--- Assignment ---
Find how many lines in the data below include the word "patch", then write only that number.

····················

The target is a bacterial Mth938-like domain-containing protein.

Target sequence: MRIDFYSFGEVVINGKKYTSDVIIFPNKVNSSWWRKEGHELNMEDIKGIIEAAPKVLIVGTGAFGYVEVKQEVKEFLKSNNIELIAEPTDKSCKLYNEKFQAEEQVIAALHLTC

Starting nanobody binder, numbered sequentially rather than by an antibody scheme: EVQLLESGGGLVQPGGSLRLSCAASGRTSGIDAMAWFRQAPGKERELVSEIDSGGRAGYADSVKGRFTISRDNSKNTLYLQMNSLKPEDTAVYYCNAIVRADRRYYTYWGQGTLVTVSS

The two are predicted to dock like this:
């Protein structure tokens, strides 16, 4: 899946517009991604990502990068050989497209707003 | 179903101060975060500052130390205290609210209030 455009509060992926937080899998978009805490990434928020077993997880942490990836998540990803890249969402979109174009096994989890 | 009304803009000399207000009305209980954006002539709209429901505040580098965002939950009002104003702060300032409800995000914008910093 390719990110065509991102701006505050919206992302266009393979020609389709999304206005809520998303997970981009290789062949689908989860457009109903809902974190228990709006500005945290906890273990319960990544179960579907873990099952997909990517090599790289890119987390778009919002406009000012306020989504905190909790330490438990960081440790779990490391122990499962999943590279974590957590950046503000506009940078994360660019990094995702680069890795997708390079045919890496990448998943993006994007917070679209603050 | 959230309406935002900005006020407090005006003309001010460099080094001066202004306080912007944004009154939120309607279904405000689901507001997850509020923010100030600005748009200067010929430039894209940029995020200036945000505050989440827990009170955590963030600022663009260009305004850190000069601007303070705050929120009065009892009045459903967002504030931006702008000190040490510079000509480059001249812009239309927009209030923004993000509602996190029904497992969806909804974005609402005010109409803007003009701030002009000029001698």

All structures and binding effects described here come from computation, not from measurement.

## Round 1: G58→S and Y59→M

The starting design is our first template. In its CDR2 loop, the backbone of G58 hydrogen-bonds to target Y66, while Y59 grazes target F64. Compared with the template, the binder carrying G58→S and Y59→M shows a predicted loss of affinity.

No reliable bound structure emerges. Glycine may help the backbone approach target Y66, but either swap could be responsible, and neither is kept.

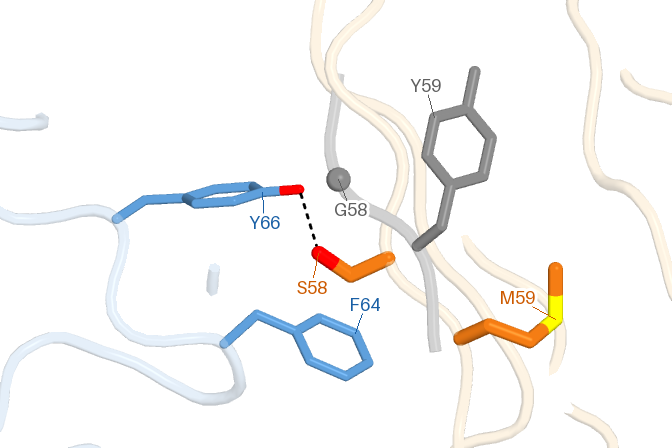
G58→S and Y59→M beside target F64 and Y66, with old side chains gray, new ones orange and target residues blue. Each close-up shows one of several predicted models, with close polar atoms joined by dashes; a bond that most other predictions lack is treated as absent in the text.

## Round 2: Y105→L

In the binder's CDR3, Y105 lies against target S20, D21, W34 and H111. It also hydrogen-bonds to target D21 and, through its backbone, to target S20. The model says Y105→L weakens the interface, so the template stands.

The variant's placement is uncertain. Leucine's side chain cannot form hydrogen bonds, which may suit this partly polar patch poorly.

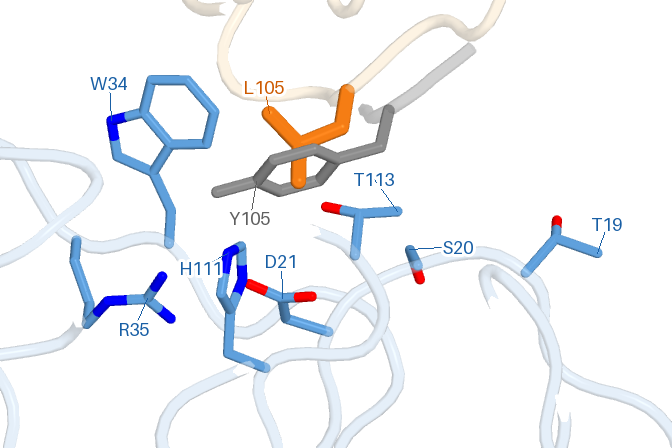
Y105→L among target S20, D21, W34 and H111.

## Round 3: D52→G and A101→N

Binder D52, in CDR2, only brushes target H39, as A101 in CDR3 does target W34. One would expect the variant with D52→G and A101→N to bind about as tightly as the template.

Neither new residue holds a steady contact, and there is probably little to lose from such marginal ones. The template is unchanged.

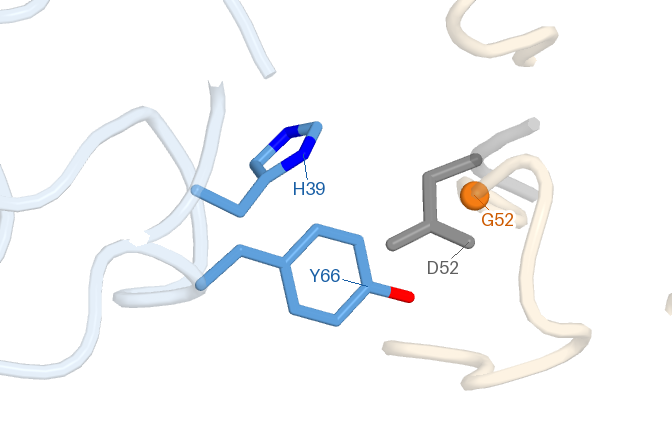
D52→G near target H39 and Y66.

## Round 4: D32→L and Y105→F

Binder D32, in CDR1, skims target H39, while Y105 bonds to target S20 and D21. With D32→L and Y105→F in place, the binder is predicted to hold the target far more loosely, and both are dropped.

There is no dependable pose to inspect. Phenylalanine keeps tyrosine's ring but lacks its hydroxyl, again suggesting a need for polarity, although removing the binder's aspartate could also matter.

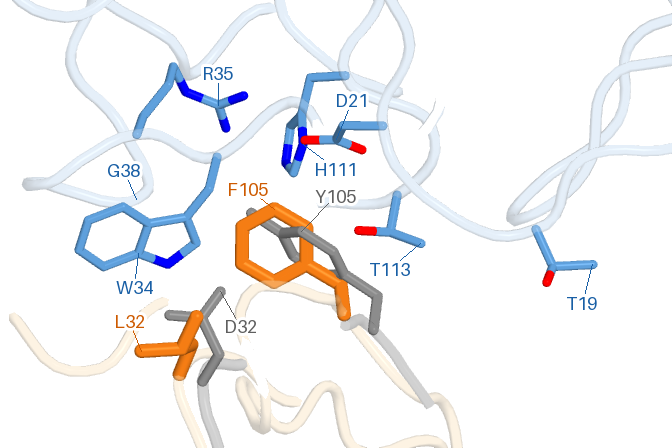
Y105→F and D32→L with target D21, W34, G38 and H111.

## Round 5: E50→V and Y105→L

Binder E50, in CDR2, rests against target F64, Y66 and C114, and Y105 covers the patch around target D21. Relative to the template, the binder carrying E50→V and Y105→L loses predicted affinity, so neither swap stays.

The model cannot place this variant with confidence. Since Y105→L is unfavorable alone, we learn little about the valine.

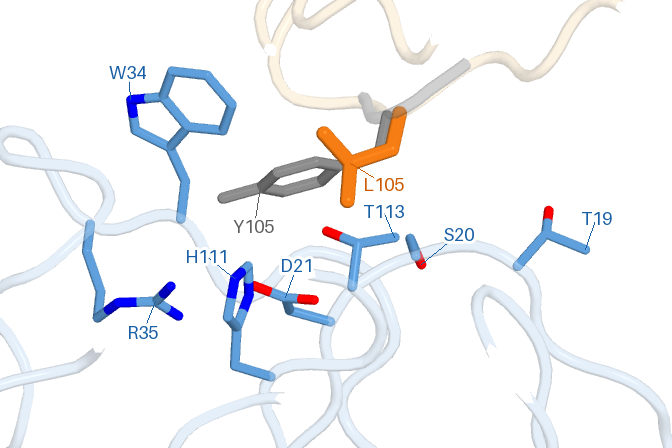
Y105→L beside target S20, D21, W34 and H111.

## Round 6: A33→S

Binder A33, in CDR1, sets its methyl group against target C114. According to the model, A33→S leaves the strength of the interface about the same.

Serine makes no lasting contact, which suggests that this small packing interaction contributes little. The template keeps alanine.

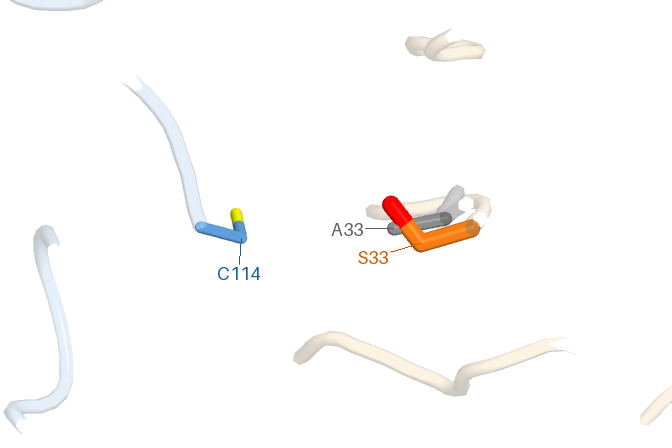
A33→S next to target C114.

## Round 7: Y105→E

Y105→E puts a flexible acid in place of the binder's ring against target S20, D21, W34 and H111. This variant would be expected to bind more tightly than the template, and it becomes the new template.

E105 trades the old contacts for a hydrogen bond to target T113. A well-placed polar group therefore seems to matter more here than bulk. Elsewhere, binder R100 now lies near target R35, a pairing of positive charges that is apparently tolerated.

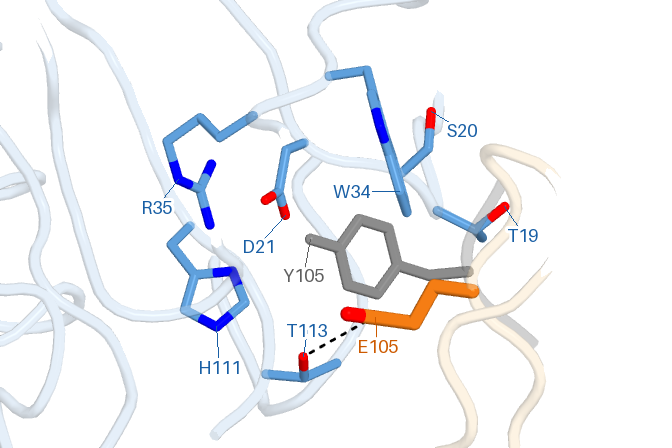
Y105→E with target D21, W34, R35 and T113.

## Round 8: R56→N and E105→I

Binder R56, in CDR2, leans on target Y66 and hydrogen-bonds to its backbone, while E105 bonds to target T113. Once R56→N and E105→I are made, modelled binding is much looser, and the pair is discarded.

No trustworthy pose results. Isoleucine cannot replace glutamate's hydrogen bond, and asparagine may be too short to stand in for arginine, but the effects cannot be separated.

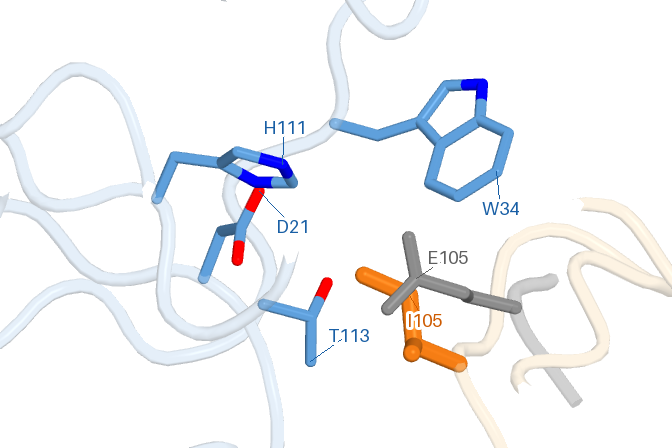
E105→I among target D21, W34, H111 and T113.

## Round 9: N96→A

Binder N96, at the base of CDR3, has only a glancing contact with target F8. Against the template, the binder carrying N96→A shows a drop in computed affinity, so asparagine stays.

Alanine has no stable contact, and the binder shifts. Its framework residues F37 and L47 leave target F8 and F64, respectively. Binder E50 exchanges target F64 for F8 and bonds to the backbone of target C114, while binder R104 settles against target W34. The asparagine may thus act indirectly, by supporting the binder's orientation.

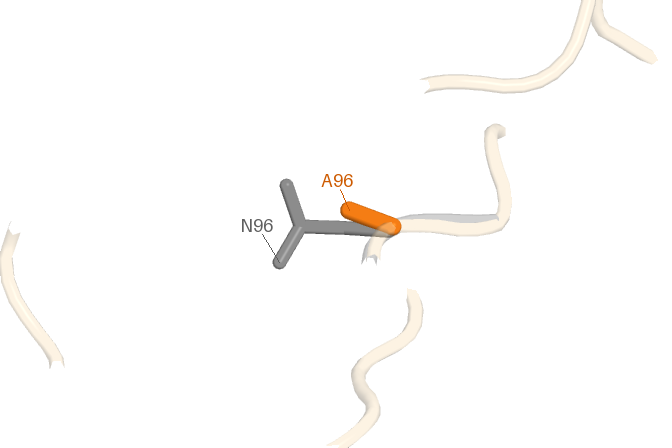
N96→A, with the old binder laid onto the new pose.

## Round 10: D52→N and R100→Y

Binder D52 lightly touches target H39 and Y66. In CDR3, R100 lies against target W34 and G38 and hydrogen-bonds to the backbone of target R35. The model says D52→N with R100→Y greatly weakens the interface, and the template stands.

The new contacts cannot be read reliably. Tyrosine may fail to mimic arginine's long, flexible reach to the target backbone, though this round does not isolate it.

····················

--- Finished task ---
2